Many pathogens that enter the body multiply in the outer region of the cell. The pathogens that are present inside the cell, move from one cell to another by extracellular area. That is why the outer space of the cell is considered essential to destroy pathogens.
Antibodies are formed in humoral immunity, generally secreted through plasma B cells. B cell initiation often occurs in helper T cells. Humoral immunity antibodies kill pathogens in three different ways.

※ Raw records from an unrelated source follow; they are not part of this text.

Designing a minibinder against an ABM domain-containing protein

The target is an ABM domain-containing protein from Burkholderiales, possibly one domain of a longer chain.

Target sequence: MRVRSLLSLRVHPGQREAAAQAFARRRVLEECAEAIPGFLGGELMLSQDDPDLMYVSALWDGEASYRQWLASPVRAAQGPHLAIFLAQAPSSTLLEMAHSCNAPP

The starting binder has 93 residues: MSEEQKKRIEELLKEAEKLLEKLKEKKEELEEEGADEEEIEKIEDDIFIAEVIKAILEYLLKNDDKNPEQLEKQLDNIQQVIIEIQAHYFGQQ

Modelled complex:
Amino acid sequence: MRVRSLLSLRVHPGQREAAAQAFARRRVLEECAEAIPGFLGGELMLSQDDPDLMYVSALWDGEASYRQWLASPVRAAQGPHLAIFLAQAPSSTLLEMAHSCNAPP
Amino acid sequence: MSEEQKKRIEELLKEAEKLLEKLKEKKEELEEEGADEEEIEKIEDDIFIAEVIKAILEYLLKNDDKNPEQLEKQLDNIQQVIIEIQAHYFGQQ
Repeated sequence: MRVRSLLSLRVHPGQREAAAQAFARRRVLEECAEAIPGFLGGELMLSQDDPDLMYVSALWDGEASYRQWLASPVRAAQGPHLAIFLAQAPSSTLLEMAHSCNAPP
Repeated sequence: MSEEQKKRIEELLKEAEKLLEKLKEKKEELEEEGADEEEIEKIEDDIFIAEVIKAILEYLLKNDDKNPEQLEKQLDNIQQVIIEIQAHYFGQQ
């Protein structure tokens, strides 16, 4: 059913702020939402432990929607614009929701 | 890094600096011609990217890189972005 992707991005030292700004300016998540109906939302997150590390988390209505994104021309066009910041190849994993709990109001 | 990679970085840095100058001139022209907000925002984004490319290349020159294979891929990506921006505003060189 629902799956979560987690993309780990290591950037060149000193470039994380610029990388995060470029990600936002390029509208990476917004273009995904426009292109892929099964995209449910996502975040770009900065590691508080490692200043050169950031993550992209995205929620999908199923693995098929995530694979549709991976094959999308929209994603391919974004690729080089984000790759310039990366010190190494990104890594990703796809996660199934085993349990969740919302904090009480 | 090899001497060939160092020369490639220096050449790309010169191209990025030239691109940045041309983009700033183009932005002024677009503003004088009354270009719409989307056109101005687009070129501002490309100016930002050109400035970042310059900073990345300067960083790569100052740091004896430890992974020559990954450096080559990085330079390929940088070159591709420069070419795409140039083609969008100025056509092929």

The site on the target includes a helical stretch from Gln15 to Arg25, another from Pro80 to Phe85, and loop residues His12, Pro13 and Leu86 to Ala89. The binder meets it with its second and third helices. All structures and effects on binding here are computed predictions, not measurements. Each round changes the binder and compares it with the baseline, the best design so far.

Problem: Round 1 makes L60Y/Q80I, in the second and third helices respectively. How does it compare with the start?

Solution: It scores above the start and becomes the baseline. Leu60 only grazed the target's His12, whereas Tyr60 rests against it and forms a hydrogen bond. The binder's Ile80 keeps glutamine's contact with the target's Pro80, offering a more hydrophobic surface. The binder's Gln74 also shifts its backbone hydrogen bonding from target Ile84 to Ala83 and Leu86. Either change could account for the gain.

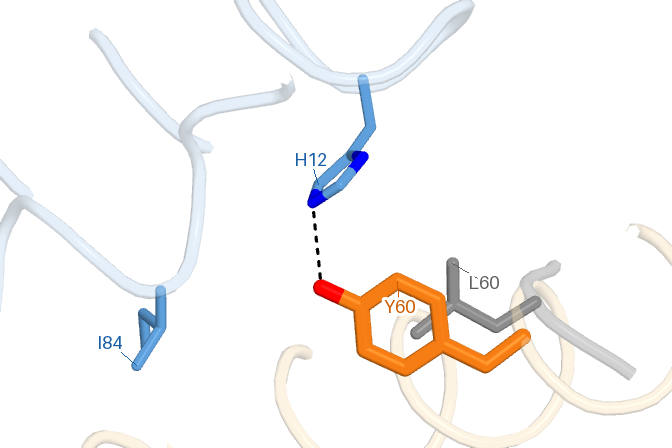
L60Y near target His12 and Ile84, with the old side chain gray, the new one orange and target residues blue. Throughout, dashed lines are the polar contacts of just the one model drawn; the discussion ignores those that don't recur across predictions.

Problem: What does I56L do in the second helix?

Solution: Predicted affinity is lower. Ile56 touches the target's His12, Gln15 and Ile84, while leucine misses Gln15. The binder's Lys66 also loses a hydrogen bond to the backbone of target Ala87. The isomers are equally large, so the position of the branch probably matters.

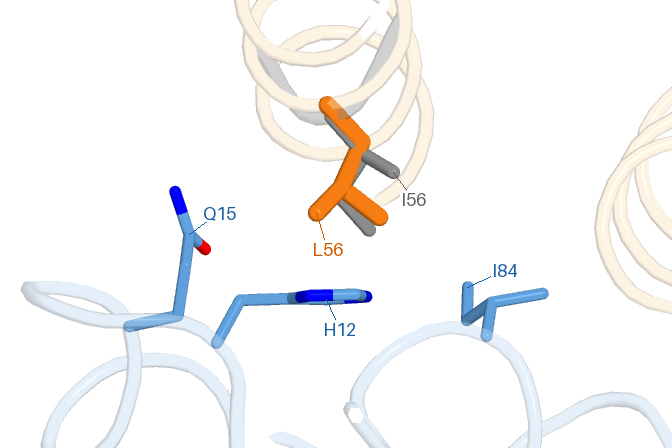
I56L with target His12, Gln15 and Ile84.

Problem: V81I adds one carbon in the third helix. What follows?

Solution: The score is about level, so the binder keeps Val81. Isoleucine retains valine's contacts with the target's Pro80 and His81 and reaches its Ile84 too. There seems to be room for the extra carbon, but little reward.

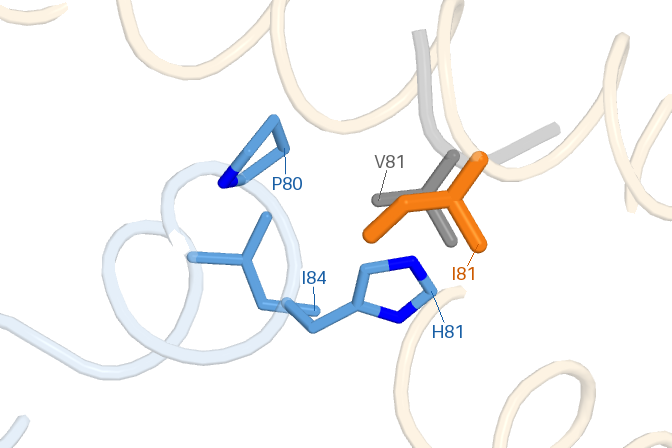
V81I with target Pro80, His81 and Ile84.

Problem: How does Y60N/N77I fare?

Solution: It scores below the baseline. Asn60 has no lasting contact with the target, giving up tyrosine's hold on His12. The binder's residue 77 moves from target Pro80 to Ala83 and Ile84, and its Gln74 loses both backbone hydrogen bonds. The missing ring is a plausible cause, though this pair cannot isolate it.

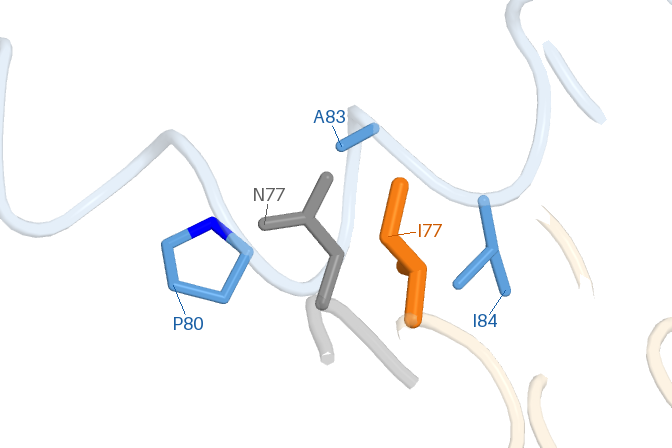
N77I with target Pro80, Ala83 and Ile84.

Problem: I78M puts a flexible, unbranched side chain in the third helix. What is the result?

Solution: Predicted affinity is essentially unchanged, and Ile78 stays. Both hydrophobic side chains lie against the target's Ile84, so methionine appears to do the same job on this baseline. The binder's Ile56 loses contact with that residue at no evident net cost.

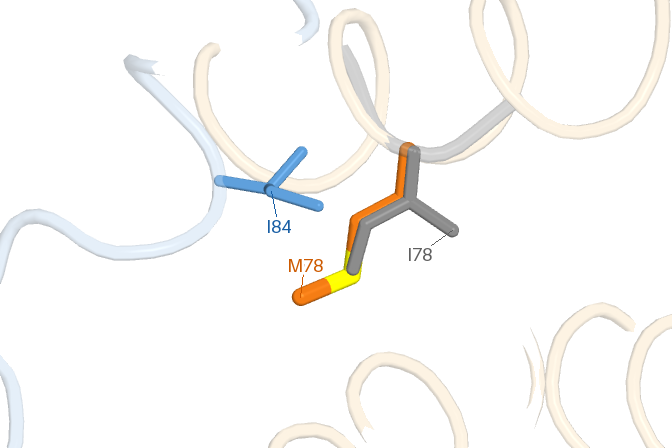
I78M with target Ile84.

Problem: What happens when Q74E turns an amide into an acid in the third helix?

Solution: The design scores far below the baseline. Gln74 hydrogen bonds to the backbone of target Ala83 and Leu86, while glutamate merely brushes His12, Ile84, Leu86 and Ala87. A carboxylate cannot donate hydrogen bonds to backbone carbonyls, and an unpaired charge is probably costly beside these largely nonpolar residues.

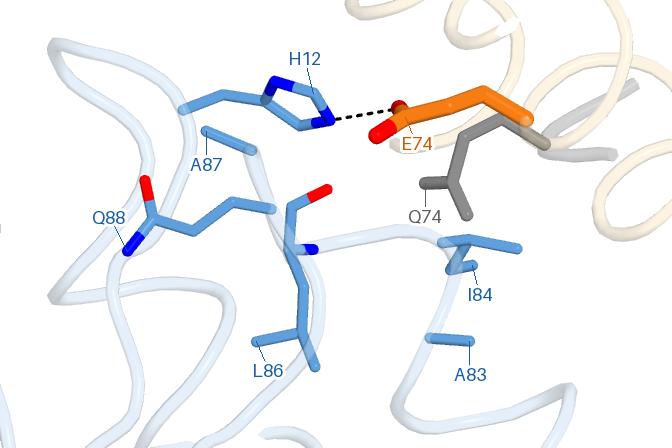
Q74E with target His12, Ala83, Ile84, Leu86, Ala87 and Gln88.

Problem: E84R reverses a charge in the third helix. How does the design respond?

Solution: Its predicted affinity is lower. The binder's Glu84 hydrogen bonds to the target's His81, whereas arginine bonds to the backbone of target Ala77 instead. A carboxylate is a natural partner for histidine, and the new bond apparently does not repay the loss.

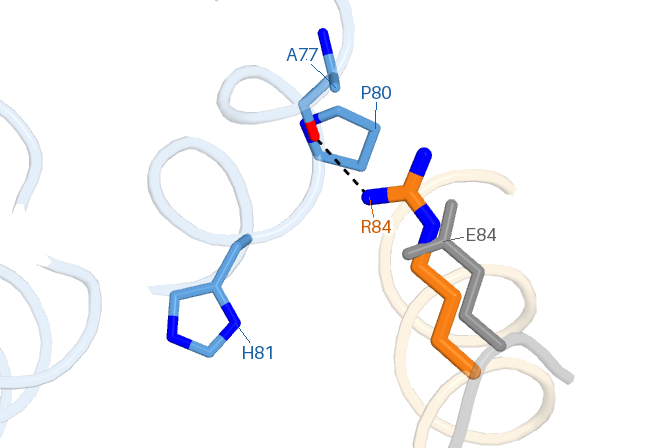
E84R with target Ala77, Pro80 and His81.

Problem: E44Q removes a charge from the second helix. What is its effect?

What is cell-mediated immunity?
Cell-mediated is the second type of immunity mediated by antigen-specific T cells . T cells for cell-mediated immunity are formed in the bone marrow and then develop in the thymus. The presence of T cells can be found in the blood and also in the lymphoid tissues after they enter the bloodstream.
Antigens must be present on the outer surface of antigen-presenting cells (APC) accompanied by major histocompatibility complexes (MHC). As soon as the T cells encounter an antigen, they increase and secrete into armed effector cells. Cytotoxic T cells of cell-mediated immunity kill infected cells causing apoptosis. Helper T cells turn on plasma B cells to form antibodies.

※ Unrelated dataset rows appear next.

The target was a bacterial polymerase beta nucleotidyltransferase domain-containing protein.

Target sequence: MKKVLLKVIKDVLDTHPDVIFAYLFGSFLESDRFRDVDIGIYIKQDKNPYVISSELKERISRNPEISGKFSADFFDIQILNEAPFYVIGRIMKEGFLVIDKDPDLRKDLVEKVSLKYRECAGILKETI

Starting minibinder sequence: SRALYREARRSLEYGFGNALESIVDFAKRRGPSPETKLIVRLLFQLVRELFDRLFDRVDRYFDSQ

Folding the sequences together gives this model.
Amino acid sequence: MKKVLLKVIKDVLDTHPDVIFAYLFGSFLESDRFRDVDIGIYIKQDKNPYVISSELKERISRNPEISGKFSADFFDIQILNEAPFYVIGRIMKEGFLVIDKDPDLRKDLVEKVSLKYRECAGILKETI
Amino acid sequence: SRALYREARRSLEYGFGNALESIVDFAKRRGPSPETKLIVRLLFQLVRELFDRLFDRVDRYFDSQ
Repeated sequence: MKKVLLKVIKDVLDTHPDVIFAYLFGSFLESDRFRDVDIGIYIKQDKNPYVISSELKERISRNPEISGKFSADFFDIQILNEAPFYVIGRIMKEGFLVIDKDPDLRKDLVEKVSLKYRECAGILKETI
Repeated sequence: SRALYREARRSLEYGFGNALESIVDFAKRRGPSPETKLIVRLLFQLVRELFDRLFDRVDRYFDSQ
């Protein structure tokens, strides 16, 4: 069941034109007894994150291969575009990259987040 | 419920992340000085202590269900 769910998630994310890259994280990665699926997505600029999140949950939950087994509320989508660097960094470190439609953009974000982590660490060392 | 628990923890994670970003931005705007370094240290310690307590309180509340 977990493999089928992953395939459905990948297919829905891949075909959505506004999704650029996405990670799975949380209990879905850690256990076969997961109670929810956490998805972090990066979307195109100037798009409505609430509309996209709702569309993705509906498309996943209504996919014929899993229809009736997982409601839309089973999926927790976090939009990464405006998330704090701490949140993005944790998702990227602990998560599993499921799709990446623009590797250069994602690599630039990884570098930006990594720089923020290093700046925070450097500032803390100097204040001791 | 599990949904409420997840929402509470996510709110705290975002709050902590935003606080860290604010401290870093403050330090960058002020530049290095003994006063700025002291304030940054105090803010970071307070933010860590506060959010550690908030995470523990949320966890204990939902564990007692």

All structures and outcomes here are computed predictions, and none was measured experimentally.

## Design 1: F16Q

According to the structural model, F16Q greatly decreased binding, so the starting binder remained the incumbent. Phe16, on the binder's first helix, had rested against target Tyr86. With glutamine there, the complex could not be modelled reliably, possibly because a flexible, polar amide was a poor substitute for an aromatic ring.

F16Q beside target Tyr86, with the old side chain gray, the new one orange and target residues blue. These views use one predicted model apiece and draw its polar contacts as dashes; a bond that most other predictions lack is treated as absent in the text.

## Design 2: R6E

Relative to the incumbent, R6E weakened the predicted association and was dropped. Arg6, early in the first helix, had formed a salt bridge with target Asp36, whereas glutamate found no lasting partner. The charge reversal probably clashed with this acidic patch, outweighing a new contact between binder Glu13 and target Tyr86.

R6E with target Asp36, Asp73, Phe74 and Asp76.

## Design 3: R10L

- A type of adaptive immunity in which B cells release antibodies and are mediated by macromolecules present in the extracellular fluid is known as humoral immunity. On the other hand, another type of adaptive immunity, which is mediated by a stimulated specific antigen, is known as cell-mediated immunity.
- B cells often mediate humoral immunity; conversely, T cells often mediate cell-mediated immunity.

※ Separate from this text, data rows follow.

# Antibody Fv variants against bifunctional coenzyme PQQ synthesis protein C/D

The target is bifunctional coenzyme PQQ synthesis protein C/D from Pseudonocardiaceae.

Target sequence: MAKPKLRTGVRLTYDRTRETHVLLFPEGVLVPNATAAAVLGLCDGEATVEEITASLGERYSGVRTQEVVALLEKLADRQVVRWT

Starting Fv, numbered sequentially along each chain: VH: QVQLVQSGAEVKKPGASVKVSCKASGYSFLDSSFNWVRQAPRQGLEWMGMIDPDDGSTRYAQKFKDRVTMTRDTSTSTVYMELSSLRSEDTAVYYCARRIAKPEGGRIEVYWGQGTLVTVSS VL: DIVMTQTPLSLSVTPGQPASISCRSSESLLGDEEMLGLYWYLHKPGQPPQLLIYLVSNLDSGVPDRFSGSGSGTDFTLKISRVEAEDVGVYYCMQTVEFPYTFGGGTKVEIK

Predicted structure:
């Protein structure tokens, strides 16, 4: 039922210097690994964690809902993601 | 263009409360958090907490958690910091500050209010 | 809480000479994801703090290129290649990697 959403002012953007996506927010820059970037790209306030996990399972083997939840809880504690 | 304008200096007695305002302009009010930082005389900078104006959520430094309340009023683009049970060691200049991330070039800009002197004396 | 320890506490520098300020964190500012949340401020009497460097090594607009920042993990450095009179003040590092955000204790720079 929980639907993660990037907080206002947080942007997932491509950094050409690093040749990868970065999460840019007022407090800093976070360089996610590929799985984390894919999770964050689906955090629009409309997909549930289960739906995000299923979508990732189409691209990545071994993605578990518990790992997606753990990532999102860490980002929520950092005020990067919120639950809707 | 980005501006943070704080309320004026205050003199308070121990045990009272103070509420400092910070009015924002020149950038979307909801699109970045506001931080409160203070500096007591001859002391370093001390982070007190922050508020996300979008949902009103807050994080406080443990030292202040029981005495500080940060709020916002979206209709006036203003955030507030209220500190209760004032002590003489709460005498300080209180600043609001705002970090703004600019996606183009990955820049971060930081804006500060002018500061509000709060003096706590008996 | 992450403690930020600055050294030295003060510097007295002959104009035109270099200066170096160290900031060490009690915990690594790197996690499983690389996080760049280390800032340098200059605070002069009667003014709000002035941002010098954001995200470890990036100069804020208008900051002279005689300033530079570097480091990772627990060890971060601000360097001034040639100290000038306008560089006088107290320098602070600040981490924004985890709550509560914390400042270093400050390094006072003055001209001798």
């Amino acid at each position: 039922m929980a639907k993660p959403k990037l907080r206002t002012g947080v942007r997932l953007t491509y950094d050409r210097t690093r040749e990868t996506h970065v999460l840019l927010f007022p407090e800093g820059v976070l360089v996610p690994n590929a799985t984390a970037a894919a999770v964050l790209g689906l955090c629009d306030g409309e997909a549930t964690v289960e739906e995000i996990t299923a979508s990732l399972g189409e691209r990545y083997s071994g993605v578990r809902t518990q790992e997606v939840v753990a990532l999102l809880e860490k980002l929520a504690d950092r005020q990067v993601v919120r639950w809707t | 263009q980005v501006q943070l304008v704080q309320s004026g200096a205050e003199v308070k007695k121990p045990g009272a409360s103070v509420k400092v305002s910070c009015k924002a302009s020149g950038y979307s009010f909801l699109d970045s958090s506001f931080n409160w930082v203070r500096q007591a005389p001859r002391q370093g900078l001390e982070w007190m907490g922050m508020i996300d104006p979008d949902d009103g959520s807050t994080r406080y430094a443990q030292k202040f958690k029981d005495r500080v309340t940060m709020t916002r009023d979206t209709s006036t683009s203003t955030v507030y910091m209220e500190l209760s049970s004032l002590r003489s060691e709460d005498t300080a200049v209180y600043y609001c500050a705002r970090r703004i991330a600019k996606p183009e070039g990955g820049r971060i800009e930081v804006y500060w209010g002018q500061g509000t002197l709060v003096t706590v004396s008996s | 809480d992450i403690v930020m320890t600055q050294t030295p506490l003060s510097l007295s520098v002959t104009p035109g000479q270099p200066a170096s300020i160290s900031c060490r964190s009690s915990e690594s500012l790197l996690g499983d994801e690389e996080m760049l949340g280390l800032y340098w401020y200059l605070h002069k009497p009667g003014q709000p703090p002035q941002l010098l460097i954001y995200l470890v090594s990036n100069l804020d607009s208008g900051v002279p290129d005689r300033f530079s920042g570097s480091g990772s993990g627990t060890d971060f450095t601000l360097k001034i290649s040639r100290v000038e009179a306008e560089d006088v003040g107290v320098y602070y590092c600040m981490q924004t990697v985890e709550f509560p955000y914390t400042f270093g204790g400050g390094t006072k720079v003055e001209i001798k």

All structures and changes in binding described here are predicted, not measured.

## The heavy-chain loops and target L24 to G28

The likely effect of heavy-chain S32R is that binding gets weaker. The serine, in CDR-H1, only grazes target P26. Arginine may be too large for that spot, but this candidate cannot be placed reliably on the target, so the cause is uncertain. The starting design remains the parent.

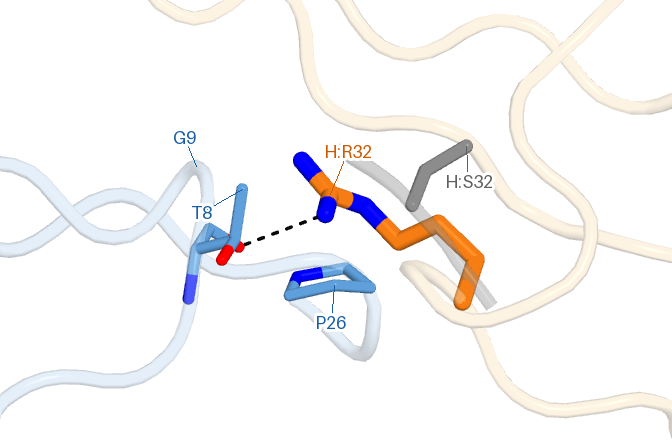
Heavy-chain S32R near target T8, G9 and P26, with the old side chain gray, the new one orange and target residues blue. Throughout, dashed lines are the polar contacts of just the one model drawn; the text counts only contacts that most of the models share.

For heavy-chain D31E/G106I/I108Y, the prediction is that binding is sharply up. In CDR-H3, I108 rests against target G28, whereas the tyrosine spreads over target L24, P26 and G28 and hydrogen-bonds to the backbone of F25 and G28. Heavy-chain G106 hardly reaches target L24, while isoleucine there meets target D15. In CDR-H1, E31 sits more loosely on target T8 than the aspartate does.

- Humoral immunity acts on extracellular microbes and their pollutants; on the other hand, cell-mediated immunity acts on intracellular microbes, eg bacteria, viruses, tumor cells and parasites.
- The receptors involved in humoral immunity are the BCR receptors; the receptors that are present in cell-mediated immunity are the TCR receptors.
- Cells that mediate humoral immunity are B cells, T cells, and macrophages; in contrast, cells that mediate cell-mediated immunity are cytotoxic T cells, T helper cells, macrophages, and natural killer cells.
- The Igβ, Igα, CD40, Fc and CD21 receptors are called accessory receptors of humoral immunity; on the other hand, CD28, CD8, CD2, CD3, CD4, and integrins are called accessory receptors of cell-mediated immunity.
The above discussion concludes that humoral immunity produces antibodies through plasma T cells and destroys extracellular cells, whereas cell-mediated immunity attacks intracellular pathogens.